Turning away from sin is work on the part of those who God transformed. God’s grace is supplemented by our works. Calvinism is based on sola gratia (grace alone). That is true in that Jesus is the one who died as a gift to us, but our part is taking the gift and magnifying the Giver of the gift. That is done by the hard work of not sinning, and is in essence voluntarily refusing the reward!
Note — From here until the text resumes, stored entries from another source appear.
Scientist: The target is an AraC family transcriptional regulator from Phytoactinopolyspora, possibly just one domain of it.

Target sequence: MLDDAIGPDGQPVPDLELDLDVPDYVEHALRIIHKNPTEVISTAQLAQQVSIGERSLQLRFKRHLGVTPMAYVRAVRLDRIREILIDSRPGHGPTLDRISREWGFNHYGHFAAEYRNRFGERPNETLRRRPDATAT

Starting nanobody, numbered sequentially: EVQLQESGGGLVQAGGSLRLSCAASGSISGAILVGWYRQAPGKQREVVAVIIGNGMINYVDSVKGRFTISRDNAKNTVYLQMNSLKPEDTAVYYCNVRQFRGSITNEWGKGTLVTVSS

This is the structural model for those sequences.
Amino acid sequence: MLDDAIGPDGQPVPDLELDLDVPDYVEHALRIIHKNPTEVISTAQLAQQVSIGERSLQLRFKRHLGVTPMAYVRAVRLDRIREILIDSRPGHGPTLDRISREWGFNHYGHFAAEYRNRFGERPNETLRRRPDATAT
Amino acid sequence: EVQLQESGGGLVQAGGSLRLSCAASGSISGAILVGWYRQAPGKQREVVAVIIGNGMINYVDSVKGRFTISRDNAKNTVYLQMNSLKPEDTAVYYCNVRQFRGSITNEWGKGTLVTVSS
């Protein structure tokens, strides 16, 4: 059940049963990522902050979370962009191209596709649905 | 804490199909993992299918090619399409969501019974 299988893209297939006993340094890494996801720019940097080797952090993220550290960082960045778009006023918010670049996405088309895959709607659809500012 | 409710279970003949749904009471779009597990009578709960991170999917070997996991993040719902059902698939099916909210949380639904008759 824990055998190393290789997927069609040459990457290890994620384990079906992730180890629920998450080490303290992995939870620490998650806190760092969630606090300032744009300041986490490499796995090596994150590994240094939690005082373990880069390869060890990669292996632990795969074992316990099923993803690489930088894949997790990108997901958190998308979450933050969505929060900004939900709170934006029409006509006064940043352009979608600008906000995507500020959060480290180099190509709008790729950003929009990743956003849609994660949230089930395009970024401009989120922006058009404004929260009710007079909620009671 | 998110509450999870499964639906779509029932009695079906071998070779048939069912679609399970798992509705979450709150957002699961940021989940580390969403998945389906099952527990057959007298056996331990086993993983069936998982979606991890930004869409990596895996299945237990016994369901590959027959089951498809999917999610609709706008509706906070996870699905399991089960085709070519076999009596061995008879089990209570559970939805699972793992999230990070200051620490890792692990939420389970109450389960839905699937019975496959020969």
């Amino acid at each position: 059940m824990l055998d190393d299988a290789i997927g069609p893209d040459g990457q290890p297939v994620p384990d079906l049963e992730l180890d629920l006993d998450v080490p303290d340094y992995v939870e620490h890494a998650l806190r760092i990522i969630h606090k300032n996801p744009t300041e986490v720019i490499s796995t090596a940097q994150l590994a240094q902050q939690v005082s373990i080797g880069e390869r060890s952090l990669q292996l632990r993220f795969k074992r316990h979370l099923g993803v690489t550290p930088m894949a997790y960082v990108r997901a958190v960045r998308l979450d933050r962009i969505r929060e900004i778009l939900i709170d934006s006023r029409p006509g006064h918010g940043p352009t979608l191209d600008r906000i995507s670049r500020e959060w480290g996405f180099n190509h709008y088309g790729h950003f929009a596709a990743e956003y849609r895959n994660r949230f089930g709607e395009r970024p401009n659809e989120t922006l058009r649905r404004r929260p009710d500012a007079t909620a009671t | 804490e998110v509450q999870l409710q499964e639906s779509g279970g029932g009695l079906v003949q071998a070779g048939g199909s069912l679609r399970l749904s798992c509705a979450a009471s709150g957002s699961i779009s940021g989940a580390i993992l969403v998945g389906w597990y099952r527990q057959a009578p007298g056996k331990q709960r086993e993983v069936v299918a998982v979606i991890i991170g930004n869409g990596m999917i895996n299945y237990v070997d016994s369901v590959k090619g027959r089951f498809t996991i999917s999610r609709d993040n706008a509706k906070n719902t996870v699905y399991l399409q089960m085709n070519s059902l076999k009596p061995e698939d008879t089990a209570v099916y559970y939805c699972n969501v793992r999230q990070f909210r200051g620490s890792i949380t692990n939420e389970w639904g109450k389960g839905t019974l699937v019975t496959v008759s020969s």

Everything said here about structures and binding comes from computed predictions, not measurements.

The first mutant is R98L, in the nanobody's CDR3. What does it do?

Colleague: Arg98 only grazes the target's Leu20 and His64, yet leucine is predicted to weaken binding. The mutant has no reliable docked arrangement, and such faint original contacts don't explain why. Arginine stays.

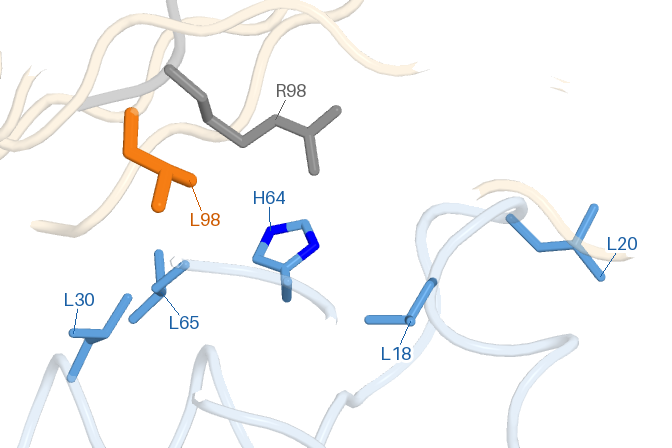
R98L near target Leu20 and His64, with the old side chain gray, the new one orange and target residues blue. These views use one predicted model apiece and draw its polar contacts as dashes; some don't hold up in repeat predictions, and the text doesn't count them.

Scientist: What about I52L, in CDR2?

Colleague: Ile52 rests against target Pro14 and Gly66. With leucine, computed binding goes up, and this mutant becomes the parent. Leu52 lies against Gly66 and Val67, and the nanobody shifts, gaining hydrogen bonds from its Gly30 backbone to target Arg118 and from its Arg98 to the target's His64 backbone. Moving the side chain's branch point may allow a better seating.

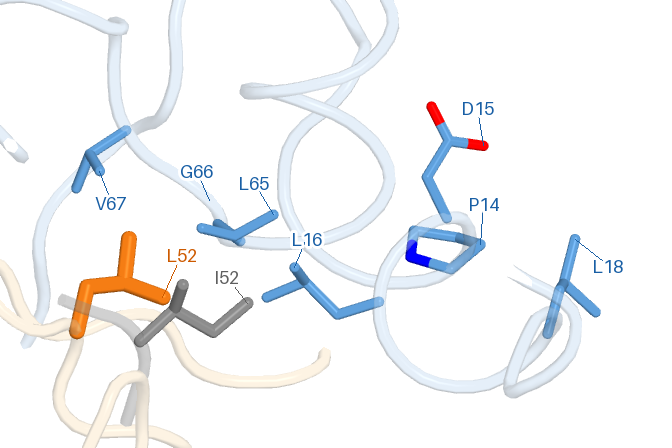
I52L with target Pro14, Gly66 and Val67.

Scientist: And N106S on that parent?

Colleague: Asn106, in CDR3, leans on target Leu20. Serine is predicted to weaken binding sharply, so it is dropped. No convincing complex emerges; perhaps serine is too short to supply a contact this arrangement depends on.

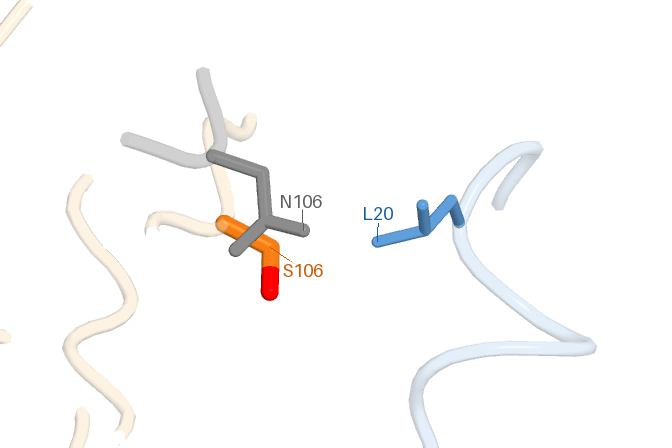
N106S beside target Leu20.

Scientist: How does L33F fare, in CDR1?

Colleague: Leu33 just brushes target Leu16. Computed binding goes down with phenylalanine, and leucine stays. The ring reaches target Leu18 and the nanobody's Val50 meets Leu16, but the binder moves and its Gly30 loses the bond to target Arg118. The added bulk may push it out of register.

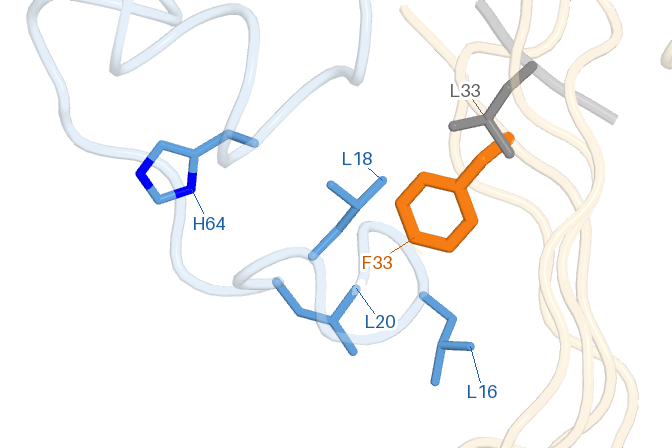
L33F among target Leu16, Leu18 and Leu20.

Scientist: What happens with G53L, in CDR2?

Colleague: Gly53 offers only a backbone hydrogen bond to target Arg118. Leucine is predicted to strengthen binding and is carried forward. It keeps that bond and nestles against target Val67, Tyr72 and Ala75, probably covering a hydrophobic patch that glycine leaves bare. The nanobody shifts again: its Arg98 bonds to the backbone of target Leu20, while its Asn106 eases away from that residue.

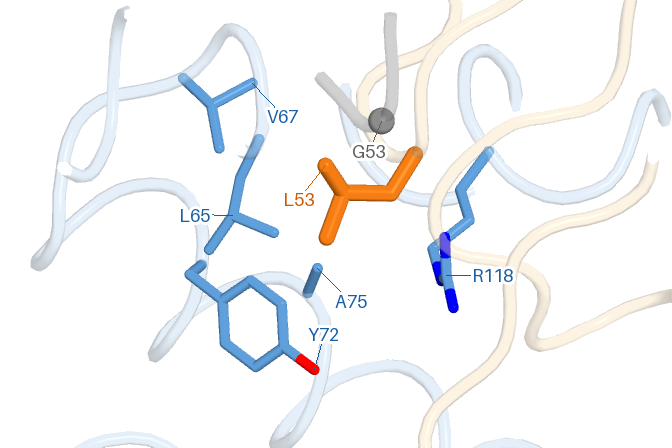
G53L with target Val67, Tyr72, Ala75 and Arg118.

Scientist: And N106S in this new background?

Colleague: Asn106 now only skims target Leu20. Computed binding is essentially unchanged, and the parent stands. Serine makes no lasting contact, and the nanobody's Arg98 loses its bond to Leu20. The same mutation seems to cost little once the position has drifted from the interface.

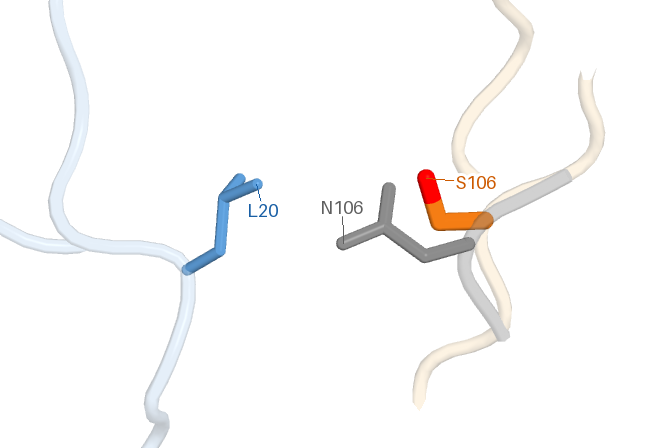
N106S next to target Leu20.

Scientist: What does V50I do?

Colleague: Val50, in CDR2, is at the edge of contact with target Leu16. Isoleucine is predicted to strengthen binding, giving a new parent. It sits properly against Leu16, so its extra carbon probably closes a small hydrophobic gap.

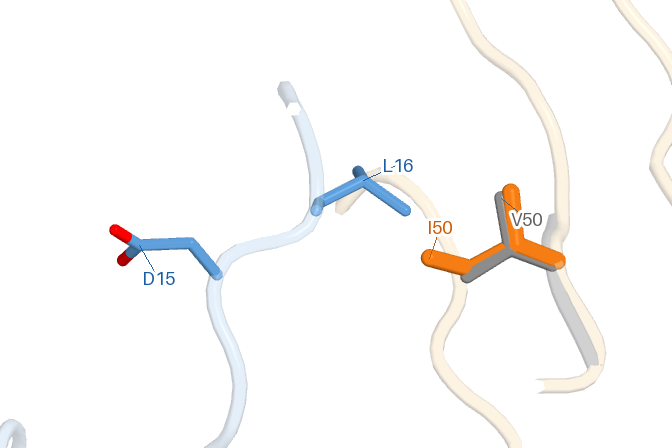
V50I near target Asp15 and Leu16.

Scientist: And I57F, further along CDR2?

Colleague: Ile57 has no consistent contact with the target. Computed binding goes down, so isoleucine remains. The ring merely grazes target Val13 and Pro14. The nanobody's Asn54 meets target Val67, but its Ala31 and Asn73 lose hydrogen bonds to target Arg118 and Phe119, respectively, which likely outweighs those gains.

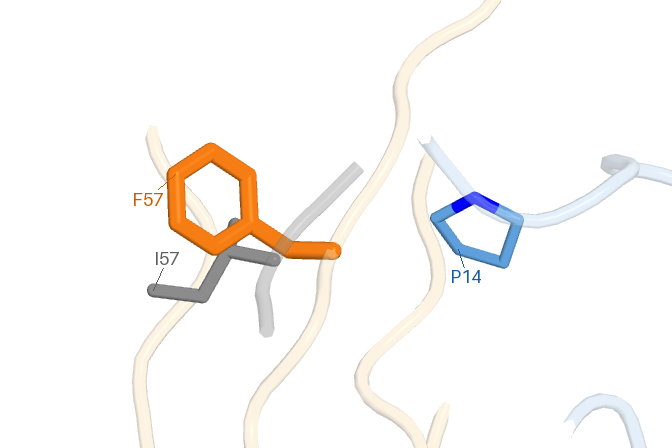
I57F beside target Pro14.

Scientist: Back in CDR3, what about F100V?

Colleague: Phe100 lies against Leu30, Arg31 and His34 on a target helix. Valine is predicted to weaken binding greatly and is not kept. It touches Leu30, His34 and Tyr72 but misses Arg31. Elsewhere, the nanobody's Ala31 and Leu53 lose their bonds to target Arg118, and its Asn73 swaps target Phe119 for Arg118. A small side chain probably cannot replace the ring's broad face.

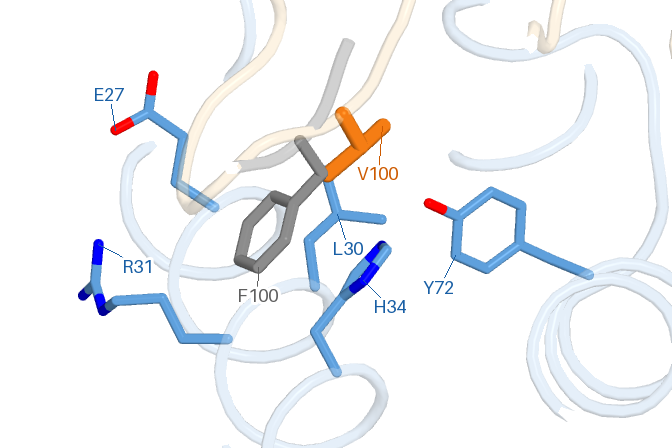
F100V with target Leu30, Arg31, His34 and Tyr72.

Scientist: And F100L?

  Then Ezekiel went on to write: “The righteous turneth away from his righteousness, and committeth iniquity, and doeth according to all the abominations that the wicked man doeth.” That means the one who God made righteous (sola gratia) decided to choose continual sin, becoming the natural abominable creature again. Then Ezekiel adds, “In his sin that he hath sinned, in them shall he die.” He is making reference to those who were righteous, not claiming to be, turn away from righteousness. “Righteousness” is living the right Way of the Lord, as the Lord lived, and that was without sinning.
  Turning-away is not measured by the quantity nor magnitude of the sins, but if the righteous man is willing to serve and obey God or not. Sinning is doing what one wants to do in spite of God’s Will, which are things offensive to God. Just as God can easily transform sinners into righteous creatures, Satan can revert them into offensive creatures. Regeneration is the decision to serve the Almighty Master, and once that decision is made, Satan steps-up his endeavors to proof that he is truly the master.
  The worker who leaves the Vine before the reward is welcomed by the poacher standing nearby with his own promise of great pay: Why work and eat the grapes, when the fruit can be had for free! That was original sin in a nutshell, and is also the doctrine of Karl Marx. Socialists want the fruit without working for it; although it may be for only part of the day! The “colossal lie” of socialism is, “From each according to his ability, to each according to his needs,” which is the slogan of socialism. Better said is, From each according to their hard work, to each according to his wants.
  I hesitate to write of political topics, but Marx made politics a spiritual issue when he endeavored to  kill off God by promising a Utopia when God already provides a place like that in Paradise. However, this commentary is a warning, as Ezekiel warned Israel, that Christians cannot depend on eternal security unless they work hard against principalities to obtain the reward at the end of the work day (Mat 10:22). In case you did not understand that, Matthew repeated it (Mat 24:13) for the Calvinists, perhaps!
  If you remain an unrepentant sinner, you belong to your father the Devil who treats you with all types of pleasure. On the other hand, once you are “adopted” by God, the Devil is jealous because your master and father has changed, and he steps-up his temptation to lure you back. “Sealed” in Christ does not mean that the seal can’t be unbroken, but the owner of the document can unseal the covenant himself!
  “Sealed” from the Greek, is authenticated as belonging to God, and secure from Satan. We learn from the story of Job, that the “hedge” that God put around him protected him from death but not peril. Satan and his demons cannot kill the living soul of the faithful, but he can, by chicanery, deceive the righteous into turning away. As a faithful servant to Jesus, indeed you are kept safe, but are only saved at the end of the "day." By the way, the parable of the vineyard workers pertains not just to individuals, but to the Gentiles as well who came late to the "work" day of salvation!